- PROBLEM TO SOLVE
Find the word "with" in the listing below, then return every line it appears in.

########

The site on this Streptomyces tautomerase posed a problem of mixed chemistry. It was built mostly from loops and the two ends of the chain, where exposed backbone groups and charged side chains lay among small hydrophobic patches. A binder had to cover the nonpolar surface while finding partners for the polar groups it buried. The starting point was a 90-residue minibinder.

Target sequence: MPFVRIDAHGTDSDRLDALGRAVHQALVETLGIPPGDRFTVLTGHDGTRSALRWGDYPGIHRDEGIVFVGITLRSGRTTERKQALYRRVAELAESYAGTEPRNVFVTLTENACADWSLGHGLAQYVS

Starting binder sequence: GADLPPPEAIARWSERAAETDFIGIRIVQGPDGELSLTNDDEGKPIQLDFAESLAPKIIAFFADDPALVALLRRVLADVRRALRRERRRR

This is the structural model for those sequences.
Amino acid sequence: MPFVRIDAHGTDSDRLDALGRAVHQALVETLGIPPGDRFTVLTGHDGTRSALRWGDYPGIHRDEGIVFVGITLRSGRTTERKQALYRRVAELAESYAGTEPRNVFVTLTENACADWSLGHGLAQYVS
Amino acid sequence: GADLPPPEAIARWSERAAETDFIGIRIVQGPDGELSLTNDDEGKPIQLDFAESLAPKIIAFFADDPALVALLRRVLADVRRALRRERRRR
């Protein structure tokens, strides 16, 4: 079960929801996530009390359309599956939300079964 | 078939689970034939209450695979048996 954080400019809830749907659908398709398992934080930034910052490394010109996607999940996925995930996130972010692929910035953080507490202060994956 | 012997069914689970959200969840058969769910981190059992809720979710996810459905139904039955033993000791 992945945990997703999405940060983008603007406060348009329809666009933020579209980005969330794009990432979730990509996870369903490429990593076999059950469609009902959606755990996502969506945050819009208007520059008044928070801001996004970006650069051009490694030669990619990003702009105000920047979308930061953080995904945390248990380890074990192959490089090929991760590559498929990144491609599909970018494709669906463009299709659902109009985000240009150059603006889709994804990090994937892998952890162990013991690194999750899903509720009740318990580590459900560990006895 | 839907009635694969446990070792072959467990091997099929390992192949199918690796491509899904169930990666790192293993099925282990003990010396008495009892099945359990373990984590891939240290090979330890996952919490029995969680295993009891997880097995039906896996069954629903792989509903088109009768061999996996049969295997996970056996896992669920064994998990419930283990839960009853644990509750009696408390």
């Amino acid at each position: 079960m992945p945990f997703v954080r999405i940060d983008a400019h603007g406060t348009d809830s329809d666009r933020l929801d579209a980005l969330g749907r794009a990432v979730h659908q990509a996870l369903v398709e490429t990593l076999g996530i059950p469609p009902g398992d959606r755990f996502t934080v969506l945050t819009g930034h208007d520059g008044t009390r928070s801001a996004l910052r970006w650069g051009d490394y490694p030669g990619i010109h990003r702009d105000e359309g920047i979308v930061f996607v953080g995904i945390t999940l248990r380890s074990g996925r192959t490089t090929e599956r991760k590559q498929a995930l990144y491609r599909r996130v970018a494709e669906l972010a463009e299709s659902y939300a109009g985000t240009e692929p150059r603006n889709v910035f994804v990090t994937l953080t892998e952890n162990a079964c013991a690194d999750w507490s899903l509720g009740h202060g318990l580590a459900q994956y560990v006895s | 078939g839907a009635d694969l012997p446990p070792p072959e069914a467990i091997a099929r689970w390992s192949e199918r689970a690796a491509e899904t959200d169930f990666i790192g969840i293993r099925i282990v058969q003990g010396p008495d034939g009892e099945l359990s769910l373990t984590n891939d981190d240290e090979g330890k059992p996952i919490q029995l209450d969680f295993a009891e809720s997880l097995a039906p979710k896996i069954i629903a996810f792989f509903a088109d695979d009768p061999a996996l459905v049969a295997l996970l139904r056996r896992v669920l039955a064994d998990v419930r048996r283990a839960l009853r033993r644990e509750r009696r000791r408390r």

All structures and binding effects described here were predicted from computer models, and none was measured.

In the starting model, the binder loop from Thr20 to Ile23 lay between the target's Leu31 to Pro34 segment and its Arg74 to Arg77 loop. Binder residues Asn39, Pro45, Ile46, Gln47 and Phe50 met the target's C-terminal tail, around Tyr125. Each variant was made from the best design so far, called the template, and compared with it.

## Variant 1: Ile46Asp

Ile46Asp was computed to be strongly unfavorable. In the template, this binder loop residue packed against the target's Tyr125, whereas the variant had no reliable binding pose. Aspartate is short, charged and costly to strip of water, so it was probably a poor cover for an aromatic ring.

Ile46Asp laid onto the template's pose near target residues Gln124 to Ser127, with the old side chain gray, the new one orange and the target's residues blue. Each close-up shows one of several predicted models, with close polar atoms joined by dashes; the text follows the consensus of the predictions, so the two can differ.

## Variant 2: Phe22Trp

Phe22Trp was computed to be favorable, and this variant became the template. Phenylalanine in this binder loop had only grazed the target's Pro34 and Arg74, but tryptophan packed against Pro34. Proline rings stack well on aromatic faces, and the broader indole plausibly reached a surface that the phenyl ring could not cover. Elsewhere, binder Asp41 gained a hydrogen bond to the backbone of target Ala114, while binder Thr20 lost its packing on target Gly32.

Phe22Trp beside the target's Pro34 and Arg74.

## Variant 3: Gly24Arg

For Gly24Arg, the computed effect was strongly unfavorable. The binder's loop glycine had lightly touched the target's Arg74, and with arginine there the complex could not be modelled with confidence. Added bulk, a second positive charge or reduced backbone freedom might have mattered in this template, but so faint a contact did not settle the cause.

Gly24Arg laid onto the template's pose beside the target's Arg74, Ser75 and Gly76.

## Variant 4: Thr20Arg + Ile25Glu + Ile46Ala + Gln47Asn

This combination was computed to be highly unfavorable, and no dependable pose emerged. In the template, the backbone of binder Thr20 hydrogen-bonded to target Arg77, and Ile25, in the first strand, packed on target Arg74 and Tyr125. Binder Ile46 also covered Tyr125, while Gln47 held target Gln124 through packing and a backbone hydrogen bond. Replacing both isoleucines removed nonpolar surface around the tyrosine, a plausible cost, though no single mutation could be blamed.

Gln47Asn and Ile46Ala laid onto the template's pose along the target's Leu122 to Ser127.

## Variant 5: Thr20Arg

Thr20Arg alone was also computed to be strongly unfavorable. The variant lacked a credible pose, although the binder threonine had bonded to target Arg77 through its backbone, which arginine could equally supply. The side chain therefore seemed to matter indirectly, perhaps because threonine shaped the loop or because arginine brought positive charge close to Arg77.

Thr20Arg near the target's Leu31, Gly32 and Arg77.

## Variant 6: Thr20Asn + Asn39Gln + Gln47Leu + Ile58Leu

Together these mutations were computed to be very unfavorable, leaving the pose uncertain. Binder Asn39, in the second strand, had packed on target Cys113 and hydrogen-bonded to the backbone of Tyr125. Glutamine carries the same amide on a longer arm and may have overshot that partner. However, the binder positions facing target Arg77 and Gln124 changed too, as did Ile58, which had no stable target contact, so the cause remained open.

########

- TASK SOLUTION
In the starting model, the binder loop from Thr20 to Ile23 lay between the target's Leu31 to Pro34 segment and its Arg74 to Arg77 loop. Binder residues Asn39, Pro45, Ile46, Gln47 and Phe50 met the target's C-terminal tail, around Tyr125. Each variant was made from the best design so far, called the template, and compared with it.
Ile46Asp laid onto the template's pose near target residues Gln124 to Ser127, with the old side chain gray, the new one orange and the target's residues blue. Each close-up shows one of several predicted models, with close polar atoms joined by dashes; the text follows the consensus of the predictions, so the two can differ.
For Gly24Arg, the computed effect was strongly unfavorable. The binder's loop glycine had lightly touched the target's Arg74, and with arginine there the complex could not be modelled with confidence. Added bulk, a second positive charge or reduced backbone freedom might have mattered in this template, but so faint a contact did not settle the cause.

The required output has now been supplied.